The disclosure on Thursday is the latest in a string of revelations emerging from one of the largest healthcare providers in the UAE, since the publication of a report from activist investor Muddy Waters Research in December. The US company claimed NMC had inflated cash balances, overpaid for its assets and understated its debt.
The healthcare company denied the allegations and in January appointed Freeh Group International Solutions to look into the allegations.
NMC has since reported that some of its principal shareholders had misstated the size of their shareholdings, leading to the departure of the company’s founder and former joint chairman, BR Shetty, and former executive vice chairman Khalifa Al Muhairi.

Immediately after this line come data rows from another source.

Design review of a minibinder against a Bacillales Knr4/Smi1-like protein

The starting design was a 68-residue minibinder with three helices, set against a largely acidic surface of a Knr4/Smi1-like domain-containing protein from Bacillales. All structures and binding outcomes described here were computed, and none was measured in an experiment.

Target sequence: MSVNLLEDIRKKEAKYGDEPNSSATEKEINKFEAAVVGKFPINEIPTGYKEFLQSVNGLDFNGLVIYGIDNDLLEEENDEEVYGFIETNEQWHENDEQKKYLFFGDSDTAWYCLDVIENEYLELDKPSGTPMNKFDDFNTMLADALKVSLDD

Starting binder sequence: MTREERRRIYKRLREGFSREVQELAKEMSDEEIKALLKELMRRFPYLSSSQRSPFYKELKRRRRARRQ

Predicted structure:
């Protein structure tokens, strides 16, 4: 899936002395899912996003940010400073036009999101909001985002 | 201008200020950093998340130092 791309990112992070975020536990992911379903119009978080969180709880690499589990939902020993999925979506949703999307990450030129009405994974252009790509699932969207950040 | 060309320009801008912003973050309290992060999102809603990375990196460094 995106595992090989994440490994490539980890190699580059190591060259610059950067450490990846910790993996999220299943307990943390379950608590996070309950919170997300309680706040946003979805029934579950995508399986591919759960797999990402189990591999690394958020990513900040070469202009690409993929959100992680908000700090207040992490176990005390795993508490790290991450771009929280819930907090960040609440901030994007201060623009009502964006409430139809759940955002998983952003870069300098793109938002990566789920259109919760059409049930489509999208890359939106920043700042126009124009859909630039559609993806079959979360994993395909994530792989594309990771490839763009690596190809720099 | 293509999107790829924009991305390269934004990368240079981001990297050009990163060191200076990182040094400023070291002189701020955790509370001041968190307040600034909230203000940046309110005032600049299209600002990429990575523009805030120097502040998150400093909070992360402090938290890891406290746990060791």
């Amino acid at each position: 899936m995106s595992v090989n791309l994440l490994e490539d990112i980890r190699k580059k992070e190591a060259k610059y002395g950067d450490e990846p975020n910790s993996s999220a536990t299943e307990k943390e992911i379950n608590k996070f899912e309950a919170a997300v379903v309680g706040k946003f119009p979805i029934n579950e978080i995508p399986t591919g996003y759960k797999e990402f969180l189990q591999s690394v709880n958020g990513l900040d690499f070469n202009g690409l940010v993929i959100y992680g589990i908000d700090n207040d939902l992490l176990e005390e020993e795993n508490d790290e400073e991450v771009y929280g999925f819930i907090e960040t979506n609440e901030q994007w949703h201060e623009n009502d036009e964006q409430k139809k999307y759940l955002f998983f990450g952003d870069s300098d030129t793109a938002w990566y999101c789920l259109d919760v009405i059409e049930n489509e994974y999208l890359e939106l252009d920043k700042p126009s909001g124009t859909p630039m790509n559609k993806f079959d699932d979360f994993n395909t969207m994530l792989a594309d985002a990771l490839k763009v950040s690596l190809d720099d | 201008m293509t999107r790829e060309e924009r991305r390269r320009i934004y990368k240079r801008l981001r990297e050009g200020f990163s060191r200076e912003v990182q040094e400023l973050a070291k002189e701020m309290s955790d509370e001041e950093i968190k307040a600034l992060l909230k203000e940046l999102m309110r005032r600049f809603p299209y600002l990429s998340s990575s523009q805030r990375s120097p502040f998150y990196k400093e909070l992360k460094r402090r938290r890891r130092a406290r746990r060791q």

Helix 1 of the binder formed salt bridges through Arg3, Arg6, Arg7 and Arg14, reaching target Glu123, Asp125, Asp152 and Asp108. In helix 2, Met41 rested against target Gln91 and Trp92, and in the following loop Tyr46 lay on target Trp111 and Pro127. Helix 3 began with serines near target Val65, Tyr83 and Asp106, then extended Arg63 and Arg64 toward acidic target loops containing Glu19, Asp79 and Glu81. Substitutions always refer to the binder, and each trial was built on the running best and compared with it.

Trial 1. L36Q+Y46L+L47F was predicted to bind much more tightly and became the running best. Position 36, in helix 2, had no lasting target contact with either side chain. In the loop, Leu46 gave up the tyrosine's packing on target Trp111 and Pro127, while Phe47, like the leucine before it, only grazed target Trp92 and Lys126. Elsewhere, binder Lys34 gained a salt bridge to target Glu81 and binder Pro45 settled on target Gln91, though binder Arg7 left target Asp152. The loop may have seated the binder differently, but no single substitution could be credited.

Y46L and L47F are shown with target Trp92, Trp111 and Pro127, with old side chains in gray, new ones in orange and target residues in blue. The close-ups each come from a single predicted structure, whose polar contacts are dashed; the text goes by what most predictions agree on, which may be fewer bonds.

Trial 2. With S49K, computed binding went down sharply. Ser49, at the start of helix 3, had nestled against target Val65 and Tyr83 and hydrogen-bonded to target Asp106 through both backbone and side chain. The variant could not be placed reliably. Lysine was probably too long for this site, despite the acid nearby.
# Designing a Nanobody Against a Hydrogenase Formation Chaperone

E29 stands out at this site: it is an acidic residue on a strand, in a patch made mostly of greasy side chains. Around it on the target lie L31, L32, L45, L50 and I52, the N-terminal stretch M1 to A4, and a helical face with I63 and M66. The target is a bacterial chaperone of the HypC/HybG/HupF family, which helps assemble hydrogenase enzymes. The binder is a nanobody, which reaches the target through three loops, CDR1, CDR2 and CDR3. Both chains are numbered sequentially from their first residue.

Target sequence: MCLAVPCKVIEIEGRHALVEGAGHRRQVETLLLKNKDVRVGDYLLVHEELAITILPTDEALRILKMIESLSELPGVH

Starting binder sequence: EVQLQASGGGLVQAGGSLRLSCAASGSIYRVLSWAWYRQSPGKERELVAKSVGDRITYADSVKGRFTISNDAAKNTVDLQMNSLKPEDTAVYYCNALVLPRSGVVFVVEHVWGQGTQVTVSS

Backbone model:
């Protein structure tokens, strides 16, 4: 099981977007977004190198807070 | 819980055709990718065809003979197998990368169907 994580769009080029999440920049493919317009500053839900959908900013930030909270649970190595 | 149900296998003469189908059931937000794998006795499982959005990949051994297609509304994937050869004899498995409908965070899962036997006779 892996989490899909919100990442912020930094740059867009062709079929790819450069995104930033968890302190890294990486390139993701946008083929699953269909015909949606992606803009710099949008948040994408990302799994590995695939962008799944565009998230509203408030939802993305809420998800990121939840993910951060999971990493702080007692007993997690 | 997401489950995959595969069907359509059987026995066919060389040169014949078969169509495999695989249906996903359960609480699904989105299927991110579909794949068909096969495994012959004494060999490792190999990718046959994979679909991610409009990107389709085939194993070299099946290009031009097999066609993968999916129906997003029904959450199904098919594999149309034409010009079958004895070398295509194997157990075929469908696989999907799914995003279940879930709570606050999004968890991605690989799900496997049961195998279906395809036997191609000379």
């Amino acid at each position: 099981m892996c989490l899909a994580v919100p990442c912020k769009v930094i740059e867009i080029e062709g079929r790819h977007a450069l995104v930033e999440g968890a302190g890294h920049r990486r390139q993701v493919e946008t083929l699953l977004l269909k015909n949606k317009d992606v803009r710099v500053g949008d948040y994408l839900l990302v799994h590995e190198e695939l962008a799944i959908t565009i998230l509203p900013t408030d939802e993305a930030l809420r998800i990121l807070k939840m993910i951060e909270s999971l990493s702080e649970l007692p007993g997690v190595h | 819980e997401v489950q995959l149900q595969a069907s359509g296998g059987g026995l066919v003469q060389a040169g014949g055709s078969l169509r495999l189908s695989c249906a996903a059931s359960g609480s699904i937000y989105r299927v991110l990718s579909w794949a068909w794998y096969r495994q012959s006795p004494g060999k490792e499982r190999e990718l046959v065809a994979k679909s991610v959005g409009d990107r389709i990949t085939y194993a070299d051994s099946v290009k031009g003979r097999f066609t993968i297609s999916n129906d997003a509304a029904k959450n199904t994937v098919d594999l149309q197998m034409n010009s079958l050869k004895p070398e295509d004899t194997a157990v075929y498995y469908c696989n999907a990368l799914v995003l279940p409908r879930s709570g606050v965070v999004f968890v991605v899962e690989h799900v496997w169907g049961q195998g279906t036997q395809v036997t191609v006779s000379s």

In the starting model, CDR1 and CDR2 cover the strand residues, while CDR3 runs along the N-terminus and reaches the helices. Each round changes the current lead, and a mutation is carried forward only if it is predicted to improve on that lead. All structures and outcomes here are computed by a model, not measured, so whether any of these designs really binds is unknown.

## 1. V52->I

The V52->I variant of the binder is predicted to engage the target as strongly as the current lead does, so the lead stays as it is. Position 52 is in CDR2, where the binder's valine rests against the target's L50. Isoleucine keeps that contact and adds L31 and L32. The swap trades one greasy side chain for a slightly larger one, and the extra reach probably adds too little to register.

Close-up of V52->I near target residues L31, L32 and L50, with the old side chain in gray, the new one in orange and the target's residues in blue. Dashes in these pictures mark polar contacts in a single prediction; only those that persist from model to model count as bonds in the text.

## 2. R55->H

The company also dismissed its chief executive Prasanth Mangath and placed its chief financial officer on a long sick leave. A member of its treasury team was also suspended.
The UAE-based healthcare company earlier this week reported debt of about $5 billion (Dh18.4bn), which is more than twice the previously declared amount.
“In addition to $2.1bn group debt reported at June, 30 2019, the company has identified over $2.7bn in facilities that had previously not been disclosed to or approved by the board,” NMC said.
The UK’s Financial Conduct Authority also launched an investigation into NMC's activities, after trading in its shares on the London Stock Exchange was suspended last month.
The company appointed Moelis & Company, PwC and Allen & Overy as independent financial adviser, operational adviser and legal adviser earlier this month.
NMC has also faced cash flow issues, which have led to delays in paying some staff but this week a source told The National that about 80 per cent of its staff have now received salaries, with 20 per cent of workers still waiting for payment.
The company, which owns and manages more than 200 medical facilities, is understood to be in talks with a number of local and international companies lining up potential bids. But on Monday, GKSD Investment Holding, one of Europe’s largest hospital groups, announced it does not intend to proceed with an offer. Private equity company KKR had also previously ruled itself out from making a bid.